Una deducción obvia es que, dado que en el mundo real hay personas, despreciar ese mundo incluye el desprecio a todas ellas, salvo al genial detentador de la magnífica idea que se salva a sí mismo por tenerla.
El genio en cuestión puede pensar que el mundo, la sociedad, el vecino, y, ¿por qué no?, toda la población mundial, las naciones, los reinos, las repúblicas o lo que se le ocurra, deben ser como a él mismo se le antojen, dado que no son nada en sí mismos.
Aquí es donde esa buenísima persona empieza a saborear los placeres de su divinizada posición y las mieles potenciales del ejercicio de una tiranía ejercida desde su libertad absoluta.
A poco que se le deje, y arropado por alguna pequeña cohorte de otros idealistas amiguetes, todos ellos de cepa cartesiana, se pondrán a jugar con el mundo para hacerlo muchísimo mejor de como es. Bastará comunicar sus ideales a un conjunto algo mayor de necios para ir consolidando una asociación destinada a revolucionar un mundo que es una simple idea despreciable.
Sus ideas y sus ideales, incuestionablemente perfectos y bondadosos, se inscribirán en los anales de las ideologías destinadas a mejorar el planeta sin escatimar esfuerzos.
Ahora bien, para un idealista es fácil dar el salto de imponer sus ideas para operar sobre un mundo, tan despreciable, que ni siquiera existe. Triturará, sin inmutarse, todo aquello que no cuadre con sus maravillosas ideas, pero ¿por qué hacerlo si el mundo real es una invención de la mente? ¿Si nada es, para qué cambiarlo? Habría que preguntárselo a él para ponerle en ese aprieto.
No obstante, la salida a esa encrucijada lógica no le resulta tan complicada: las ideas que él tiene, de lo que es o de lo que hay, son muy malas, mientras las que tiene de lo que debe ser son muy buenas. Eso es suficiente para entrar en acción, una acción que tampoco es más que una idea práctica.
Mientras la lleve a efecto, su propio distanciamiento idealista de lo que materialmente está produciendo en el mundo, le llevará a experimentarlo como si jugara con un videojuego en el que, además, vaya ganando.
Por otro lado, para convencer a los necios, no les puede decir que el mundo real no existe por muy necios que sean, pero siempre tiene a su disposición la generación de ideas desconectadas de la realidad para persuadirles.
Conociendo tan bien la mente humana como solo lo puede saber un idealista, no tendrá dificultad alguna en inventar ideas acerca del mundo actual, igual que las inventa sobre el mundo futuro que depende de él.

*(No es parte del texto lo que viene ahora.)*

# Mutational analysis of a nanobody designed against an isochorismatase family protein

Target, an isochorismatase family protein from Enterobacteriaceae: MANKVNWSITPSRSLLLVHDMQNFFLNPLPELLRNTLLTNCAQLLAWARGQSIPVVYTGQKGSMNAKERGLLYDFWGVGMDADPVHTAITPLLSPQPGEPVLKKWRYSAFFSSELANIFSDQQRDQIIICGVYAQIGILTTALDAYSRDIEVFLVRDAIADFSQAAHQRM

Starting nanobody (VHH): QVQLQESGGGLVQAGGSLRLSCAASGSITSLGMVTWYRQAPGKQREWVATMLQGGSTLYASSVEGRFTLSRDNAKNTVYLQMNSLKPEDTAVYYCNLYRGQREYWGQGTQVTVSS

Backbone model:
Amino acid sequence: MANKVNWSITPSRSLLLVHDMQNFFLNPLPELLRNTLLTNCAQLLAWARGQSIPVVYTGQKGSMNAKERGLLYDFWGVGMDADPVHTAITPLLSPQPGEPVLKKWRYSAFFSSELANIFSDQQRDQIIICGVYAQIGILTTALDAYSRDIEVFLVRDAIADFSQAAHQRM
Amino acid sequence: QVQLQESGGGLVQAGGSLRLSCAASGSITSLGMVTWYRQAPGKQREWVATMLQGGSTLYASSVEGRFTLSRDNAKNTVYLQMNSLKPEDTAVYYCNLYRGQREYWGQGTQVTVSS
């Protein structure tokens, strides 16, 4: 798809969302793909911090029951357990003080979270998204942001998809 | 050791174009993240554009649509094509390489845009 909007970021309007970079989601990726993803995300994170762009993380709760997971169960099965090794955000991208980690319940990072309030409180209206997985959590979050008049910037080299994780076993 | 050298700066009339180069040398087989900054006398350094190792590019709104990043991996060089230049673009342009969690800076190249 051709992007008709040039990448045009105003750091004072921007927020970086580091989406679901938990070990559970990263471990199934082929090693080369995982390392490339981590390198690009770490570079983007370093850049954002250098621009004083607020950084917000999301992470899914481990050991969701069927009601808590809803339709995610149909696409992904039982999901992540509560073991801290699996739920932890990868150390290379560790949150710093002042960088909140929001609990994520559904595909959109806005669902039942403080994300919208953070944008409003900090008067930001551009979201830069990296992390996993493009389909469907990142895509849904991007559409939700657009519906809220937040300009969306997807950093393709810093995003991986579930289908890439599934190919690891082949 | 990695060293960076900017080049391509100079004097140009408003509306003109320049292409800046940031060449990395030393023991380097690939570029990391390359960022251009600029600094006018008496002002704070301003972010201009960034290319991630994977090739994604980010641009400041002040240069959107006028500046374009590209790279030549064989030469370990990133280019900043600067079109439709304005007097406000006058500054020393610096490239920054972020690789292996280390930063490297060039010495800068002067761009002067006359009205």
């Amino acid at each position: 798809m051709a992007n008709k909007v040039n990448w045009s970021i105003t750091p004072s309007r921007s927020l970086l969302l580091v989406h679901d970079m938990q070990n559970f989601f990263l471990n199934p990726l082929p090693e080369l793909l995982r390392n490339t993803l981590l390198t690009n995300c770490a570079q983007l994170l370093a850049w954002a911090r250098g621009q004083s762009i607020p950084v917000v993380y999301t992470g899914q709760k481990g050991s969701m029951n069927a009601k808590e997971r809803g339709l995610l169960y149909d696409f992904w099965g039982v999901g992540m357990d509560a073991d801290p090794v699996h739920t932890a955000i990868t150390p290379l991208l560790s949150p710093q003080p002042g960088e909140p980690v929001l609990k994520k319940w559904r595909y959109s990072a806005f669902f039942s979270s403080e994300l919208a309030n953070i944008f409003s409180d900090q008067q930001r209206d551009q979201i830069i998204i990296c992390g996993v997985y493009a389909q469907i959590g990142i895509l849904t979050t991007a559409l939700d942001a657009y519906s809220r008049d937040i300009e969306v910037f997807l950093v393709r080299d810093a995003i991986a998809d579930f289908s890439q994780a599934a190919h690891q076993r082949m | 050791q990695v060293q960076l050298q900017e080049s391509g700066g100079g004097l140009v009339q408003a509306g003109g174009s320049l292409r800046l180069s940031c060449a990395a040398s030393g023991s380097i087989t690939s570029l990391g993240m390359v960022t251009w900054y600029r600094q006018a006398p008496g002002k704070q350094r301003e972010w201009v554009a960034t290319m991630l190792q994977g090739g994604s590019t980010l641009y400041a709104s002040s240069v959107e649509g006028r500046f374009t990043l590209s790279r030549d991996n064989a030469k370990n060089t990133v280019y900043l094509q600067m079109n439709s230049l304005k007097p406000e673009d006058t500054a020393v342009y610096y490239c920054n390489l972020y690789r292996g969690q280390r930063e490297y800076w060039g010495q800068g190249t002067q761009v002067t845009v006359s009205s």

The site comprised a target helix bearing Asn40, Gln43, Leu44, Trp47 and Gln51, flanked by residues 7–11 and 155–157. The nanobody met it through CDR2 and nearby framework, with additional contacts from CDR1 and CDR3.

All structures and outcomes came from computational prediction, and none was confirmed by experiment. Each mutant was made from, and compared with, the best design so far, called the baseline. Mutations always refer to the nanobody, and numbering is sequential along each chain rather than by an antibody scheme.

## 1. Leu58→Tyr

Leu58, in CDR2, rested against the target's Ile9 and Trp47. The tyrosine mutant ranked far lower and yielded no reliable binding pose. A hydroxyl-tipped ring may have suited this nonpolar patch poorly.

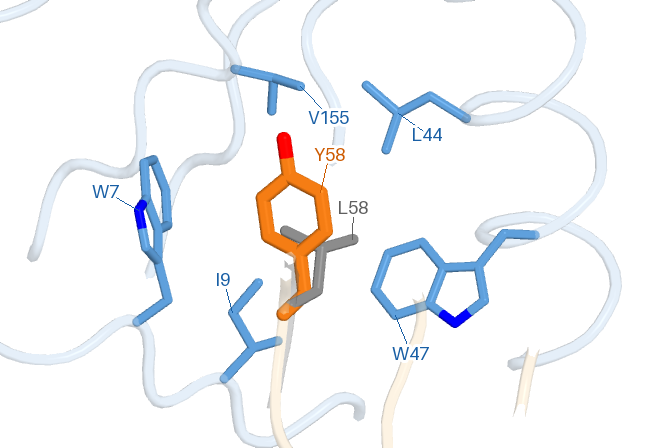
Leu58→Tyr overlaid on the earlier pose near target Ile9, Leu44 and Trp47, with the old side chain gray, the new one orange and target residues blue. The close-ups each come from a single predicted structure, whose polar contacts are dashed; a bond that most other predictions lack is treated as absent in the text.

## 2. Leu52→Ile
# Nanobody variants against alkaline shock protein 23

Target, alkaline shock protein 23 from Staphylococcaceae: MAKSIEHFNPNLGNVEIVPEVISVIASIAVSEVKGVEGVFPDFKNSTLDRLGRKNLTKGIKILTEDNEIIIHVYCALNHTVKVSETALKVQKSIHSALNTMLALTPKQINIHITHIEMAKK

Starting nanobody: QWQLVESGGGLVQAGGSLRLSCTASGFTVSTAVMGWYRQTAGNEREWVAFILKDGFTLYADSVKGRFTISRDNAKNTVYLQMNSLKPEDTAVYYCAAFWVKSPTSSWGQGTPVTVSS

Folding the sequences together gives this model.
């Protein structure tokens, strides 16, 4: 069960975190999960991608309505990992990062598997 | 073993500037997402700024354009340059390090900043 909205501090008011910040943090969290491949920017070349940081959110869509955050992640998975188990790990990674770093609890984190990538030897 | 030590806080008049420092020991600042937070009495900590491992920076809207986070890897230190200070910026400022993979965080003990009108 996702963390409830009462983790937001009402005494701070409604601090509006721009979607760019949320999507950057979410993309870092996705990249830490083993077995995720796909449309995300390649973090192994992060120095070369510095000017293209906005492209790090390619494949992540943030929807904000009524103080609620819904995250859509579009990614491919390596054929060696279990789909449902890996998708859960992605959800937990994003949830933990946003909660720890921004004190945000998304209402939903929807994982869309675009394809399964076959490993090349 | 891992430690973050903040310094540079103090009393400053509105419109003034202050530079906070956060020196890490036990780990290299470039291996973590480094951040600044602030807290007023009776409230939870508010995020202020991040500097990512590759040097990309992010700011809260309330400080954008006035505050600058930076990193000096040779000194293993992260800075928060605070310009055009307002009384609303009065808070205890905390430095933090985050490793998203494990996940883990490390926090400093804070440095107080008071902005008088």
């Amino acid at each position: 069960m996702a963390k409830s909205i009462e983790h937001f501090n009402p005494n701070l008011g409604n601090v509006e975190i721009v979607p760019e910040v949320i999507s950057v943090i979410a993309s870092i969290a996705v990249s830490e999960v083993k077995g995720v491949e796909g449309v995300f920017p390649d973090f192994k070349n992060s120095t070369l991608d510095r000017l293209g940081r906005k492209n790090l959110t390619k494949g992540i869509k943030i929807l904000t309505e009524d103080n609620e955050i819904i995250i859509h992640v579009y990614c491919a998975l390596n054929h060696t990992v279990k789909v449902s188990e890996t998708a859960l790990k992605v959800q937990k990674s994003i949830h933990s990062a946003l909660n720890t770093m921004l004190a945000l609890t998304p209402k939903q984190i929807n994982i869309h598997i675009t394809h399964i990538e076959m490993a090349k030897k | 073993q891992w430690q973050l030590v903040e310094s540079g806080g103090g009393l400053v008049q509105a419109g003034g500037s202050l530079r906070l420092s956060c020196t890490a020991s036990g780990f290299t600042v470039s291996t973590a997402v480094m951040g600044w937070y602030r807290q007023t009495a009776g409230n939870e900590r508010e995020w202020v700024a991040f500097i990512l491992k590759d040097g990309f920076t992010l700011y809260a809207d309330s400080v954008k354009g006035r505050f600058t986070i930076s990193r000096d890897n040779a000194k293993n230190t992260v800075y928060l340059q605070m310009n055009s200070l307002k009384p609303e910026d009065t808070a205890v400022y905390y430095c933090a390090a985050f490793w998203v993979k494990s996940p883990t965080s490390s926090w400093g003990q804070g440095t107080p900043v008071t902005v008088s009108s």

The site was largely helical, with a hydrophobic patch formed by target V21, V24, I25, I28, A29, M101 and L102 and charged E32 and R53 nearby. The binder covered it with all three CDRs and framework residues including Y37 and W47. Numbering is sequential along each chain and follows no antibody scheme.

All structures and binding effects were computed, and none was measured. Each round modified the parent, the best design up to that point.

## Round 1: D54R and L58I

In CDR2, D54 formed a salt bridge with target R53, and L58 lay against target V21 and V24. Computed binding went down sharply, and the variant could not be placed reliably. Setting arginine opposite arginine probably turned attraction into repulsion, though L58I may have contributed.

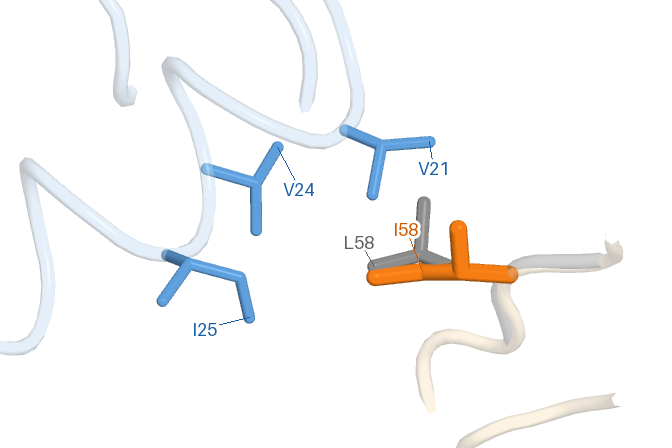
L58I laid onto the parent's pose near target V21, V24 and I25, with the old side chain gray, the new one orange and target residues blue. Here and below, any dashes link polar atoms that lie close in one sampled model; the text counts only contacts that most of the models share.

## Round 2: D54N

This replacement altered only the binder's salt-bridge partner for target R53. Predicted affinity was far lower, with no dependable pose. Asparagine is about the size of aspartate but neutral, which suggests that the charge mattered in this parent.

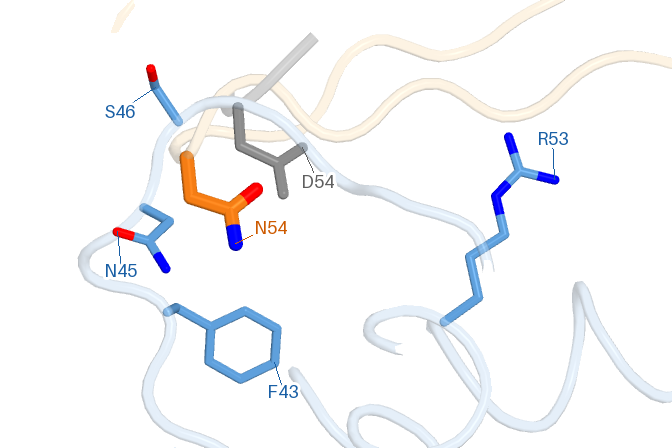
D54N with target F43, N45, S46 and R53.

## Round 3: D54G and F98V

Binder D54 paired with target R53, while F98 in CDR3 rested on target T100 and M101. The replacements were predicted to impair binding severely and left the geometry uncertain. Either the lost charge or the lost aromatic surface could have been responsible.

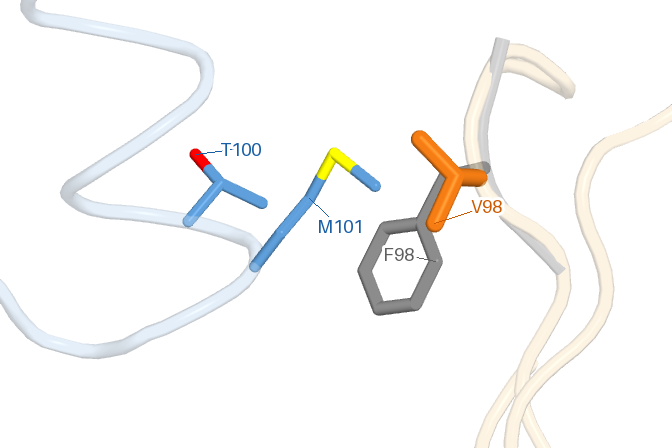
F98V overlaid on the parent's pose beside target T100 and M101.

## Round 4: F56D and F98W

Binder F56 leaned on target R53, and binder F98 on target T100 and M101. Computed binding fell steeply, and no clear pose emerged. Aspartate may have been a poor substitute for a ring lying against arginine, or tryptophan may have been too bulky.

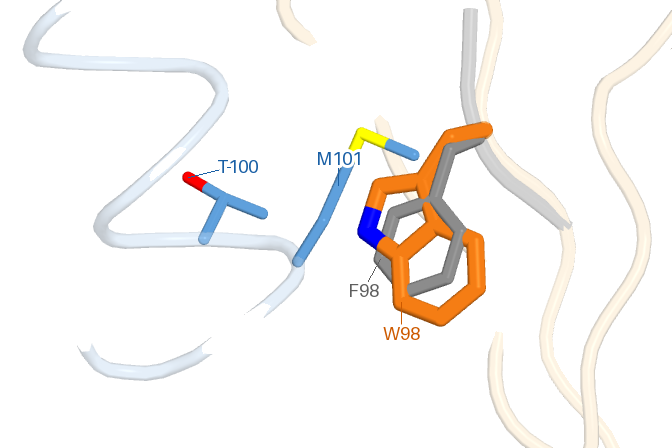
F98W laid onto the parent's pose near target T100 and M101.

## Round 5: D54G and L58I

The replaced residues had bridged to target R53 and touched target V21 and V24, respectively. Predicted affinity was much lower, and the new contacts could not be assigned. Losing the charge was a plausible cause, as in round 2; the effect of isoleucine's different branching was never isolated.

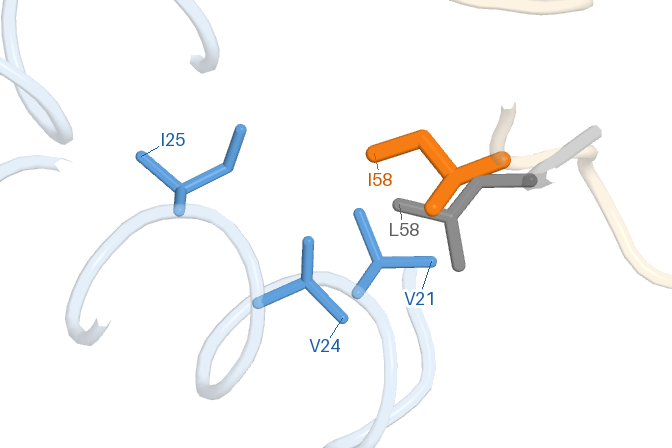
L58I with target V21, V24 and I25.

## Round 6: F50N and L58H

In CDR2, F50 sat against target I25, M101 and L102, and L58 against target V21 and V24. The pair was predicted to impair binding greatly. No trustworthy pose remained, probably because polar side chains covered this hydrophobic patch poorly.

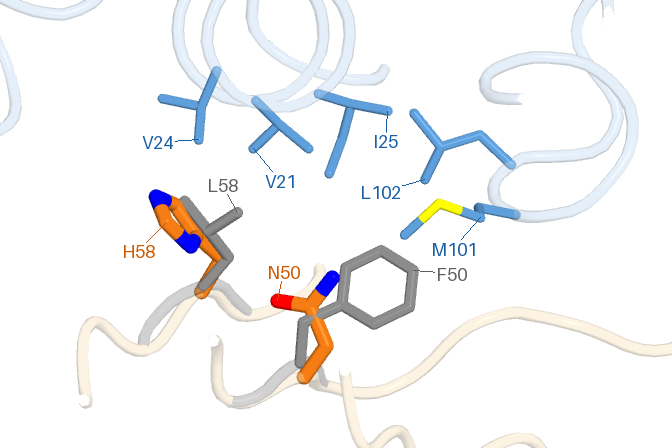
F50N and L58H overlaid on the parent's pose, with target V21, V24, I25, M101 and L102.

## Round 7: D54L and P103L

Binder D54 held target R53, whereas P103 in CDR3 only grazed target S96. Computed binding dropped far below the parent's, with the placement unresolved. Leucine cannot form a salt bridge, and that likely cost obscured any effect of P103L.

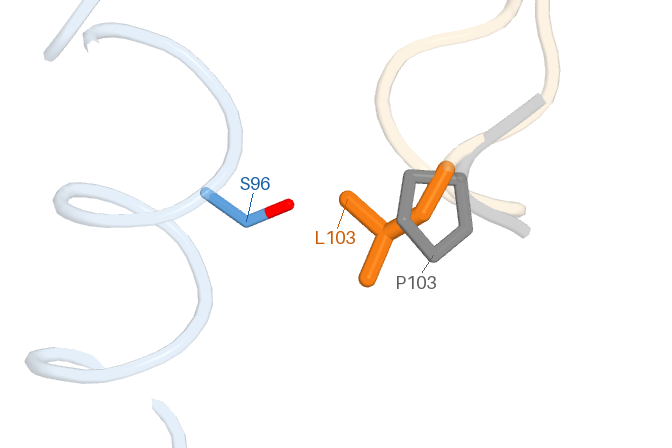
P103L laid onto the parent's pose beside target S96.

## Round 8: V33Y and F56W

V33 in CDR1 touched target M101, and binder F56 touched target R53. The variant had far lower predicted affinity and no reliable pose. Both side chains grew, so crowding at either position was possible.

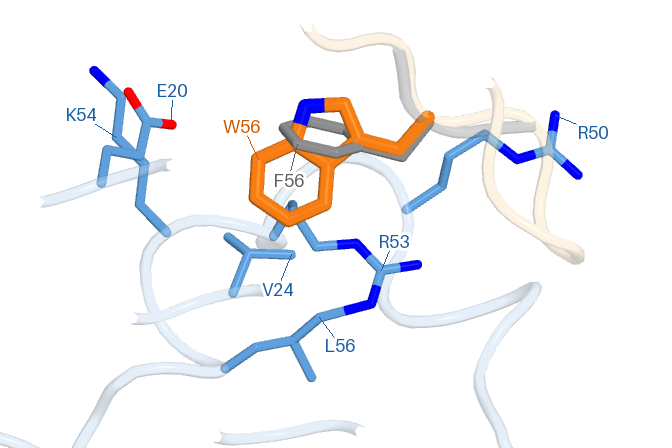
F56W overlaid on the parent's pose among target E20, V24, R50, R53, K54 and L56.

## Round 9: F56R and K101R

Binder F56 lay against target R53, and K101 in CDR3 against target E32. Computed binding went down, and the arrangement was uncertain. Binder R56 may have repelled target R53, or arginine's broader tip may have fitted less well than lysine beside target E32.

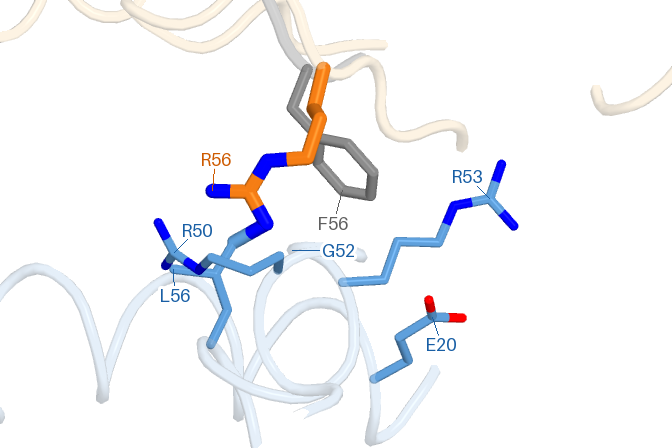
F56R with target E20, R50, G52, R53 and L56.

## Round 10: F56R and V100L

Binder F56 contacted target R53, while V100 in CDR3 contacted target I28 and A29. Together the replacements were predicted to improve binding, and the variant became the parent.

A la comunicación de esas ideas a los necios para que se las crean no le llamará mentir, sino dar su propia visión subjetiva de esas cosas que en realidad no existen.
Es obvio que, en el idealismo, ni hay ni puede haber mentiras ni verdades, dado que tales categorías proceden del contraste de las ideas con sus referentes reales, los cuales no son más que otras simples ideas.
Así que se inventa cómo es el mundo en la actualidad, igual que se ha inventado cómo debe ser el mundo en el futuro, y, con su cohorte, se dedica a pregonarlo.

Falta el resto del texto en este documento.